Ata do Comitê de Política Monetária (Copom) é um dos assuntos mais chatos que existe. Mas, diante do giro de 180 graus que o Banco Central exprimiu no documento divulgado ontem, comentá-la torna-se imperativo. Até porque a montanha de jargões usados pelos técnicos trata de um aspecto crucial para a vida de cada brasileiro: a inflação.
Nos últimos meses, o BC vem desempenhando importante papel
na guerra contra o descontrole dos preços. A autoridade monetária deixou de
lado uma postura dúbia e vacilante e passou a tratar a necessidade de domar
inflação com a dose de severidade que a situação exige.
Neste processo, promoveu quatro altas seguidas na taxa
básica de juros, fazendo a Selic saltar de 7,25% em março para 9% em agosto. E sinaliza
que o processo ainda deve continuar até lamber o patamar próximo a 10% ao ano.
Ao mesmo tempo em que o BC afiou suas garras de falcão, num
outro ponto de Brasília o Ministério da Fazenda deu asas à pomba dos gastos. Ao
esforço de um correspondeu a leniência do outro, na forma de esforços fiscais
cada vez mais frouxos, despesas correntes cada vez mais altas e investimentos
públicos cada vez mais minguados.
Apenas para se ter uma ideia: de janeiro a julho últimos, o aumento
da despesa primária do governo federal foi de R$ 57,8 bilhões em relação ao
mesmo período do ano passado, enquanto nestes mesmos sete meses o investimento cresceu
apenas R$ 26 milhões.
As mais recentes atas do Copom denunciavam discrepâncias
como estas. Apontavam o caráter “expansionista” da política fiscal e seu efeito
deletério sobre a inflação. Foi um momento de integridade do BC, que, pelo que
se revelou no texto divulgado ontem, luziu mais rápido do que raio em dia de céu
claro.
Agora, o pessoal do BC acha que a máquina de torrar dinheiro
que funciona no Ministério da Fazenda e arredores não colide com o controle da
inflação. No dizer dos técnicos, a política fiscal petista é condizente para
que “o balanço do setor público em posição expansionista se desloque para a
zona de neutralidade”. Ninguém entendeu tão radical guinada.

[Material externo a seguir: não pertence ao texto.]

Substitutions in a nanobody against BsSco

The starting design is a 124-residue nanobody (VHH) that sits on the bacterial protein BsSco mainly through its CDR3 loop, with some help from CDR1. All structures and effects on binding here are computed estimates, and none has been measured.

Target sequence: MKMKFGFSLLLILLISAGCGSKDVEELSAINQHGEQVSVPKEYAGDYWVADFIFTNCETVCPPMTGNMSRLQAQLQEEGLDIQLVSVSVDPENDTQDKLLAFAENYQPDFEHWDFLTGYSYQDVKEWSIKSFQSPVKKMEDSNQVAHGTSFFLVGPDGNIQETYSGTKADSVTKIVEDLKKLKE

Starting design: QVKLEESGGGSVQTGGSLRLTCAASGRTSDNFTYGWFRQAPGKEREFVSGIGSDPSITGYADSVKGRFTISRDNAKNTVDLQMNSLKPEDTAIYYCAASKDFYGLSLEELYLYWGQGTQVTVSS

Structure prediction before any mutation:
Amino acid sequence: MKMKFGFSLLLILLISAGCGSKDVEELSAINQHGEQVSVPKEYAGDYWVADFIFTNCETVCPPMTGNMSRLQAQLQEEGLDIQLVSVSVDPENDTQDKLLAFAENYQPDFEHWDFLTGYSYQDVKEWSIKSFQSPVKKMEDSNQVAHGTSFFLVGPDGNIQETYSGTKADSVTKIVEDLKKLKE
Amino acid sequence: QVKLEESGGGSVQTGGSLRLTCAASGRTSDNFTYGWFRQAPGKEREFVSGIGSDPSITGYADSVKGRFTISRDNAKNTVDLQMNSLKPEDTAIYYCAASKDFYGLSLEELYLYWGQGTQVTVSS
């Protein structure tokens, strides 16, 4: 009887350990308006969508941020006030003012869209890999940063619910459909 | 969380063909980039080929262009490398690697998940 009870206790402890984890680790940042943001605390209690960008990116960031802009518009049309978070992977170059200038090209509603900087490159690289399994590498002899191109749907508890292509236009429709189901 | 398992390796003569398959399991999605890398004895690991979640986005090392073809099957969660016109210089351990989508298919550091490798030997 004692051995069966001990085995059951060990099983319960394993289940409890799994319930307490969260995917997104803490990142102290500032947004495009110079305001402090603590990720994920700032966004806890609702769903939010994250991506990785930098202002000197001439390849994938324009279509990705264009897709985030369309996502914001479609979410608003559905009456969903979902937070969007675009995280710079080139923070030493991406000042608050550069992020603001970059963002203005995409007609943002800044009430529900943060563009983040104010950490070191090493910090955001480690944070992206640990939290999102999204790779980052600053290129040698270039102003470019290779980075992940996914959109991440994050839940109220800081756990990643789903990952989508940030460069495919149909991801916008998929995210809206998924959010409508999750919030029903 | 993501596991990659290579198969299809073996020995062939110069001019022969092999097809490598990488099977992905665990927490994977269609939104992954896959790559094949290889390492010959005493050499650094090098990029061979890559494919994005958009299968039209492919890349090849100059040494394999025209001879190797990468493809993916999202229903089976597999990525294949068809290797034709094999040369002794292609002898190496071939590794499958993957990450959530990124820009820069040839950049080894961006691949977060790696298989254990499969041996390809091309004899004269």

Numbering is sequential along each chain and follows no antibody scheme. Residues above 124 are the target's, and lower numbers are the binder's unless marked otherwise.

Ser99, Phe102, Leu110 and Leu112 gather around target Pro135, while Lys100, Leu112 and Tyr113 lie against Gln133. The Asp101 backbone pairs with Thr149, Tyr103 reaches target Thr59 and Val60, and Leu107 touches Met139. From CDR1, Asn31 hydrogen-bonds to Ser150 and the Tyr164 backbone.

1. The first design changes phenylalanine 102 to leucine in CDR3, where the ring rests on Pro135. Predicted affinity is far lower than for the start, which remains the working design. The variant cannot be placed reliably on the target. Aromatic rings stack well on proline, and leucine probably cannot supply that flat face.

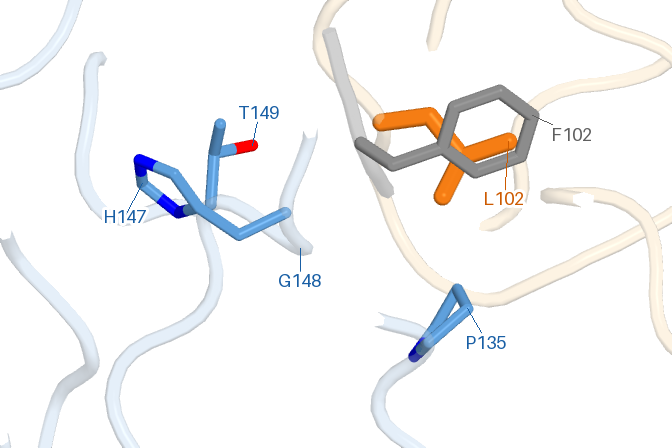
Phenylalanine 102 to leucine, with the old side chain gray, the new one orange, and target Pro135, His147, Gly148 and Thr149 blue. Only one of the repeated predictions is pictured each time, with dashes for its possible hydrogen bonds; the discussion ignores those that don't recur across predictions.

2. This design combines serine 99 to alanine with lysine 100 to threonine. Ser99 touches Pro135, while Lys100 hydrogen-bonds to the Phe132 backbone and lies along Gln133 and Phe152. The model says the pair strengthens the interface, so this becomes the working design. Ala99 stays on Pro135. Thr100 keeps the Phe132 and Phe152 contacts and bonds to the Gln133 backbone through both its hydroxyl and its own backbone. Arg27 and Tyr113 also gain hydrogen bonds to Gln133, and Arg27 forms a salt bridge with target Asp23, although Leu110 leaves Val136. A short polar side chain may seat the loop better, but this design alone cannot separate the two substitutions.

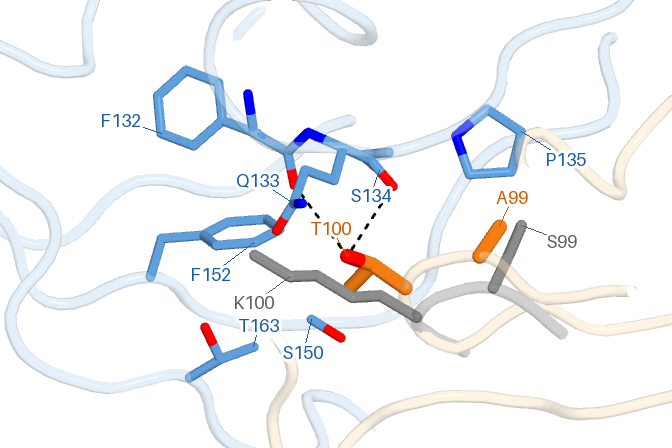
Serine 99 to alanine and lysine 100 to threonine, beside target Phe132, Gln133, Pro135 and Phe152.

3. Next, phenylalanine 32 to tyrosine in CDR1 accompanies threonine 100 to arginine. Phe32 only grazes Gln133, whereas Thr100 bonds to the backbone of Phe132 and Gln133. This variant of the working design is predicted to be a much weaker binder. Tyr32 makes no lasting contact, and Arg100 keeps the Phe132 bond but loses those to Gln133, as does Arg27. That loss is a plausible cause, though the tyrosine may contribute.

Entre julho e agosto, as condições fiscais do país não
apresentaram melhora alguma que justificasse a mudança do BC. O superávit feito
para pagar juros neste ano já será menor que o maquiado resultado de 2012. E,
pior, o de 2014 será ainda mais rasteiro, descendo ao patamar mais baixo em 12
anos, conforme proposta de Orçamento enviada
ao Congresso na semana passada.
Segundo Claudia Safatle, analista privilegiada do Valor Econômico, uma “leitura possível” da guinada das avaliações do BC “é
que o superávit primário já caiu o que o governo acha que podia cair”.
Do segundo semestre de 2012 até julho, o superávit primário caiu
praticamente à metade, de quase 3% do PIB para cerca de 1,5% do PIB. Assim, poderíamos
chamar o documento divulgado ontem pela autoridade monetária de “Ata Tiririca”:
pior do que está não fica. Será?
O mais importante são os efeitos que esta política zonza pode
ter sobre o controle da inflação, já que o BC é, institucionalmente, o guardião
da nossa moeda. Hoje de manhã saiu o IPCA de agosto, com alta de 0,24%. Embora
tenha vindo em linha com o estimado pelos analistas, o índice representa elevação
considerável em relação ao 0,03% registrado em julho.
No acumulado em 12 meses, o índice oficial de inflação passou
de 6,27% para 6,09%, segundo o IBGE.
Caiu, mas ainda é muito, muito alto para um país que cresce quase nada e tem
preços relevantes – como os da gasolina e da energia – crassamente manipulados pelo
governo. A inflação brasileira está bem acima dos padrões aceitáveis no mundo,
e muitíssimo distante da meta de 4,5%, que o BC disse ontem que só será
atingida daqui a dois anos...
Há um temor de que a nova visão expressa pelo Banco Central
indique que a espinha da autoridade monetária se dobrou diante de outras conveniências,
forçando a política monetária (juros) a dizer amém à política eleitoral. O risco,
com isso, é deixar de atacar com o ímpeto necessário o mal maior: a inflação
que a todos penaliza. Neste jogo, não há neutralidade possível.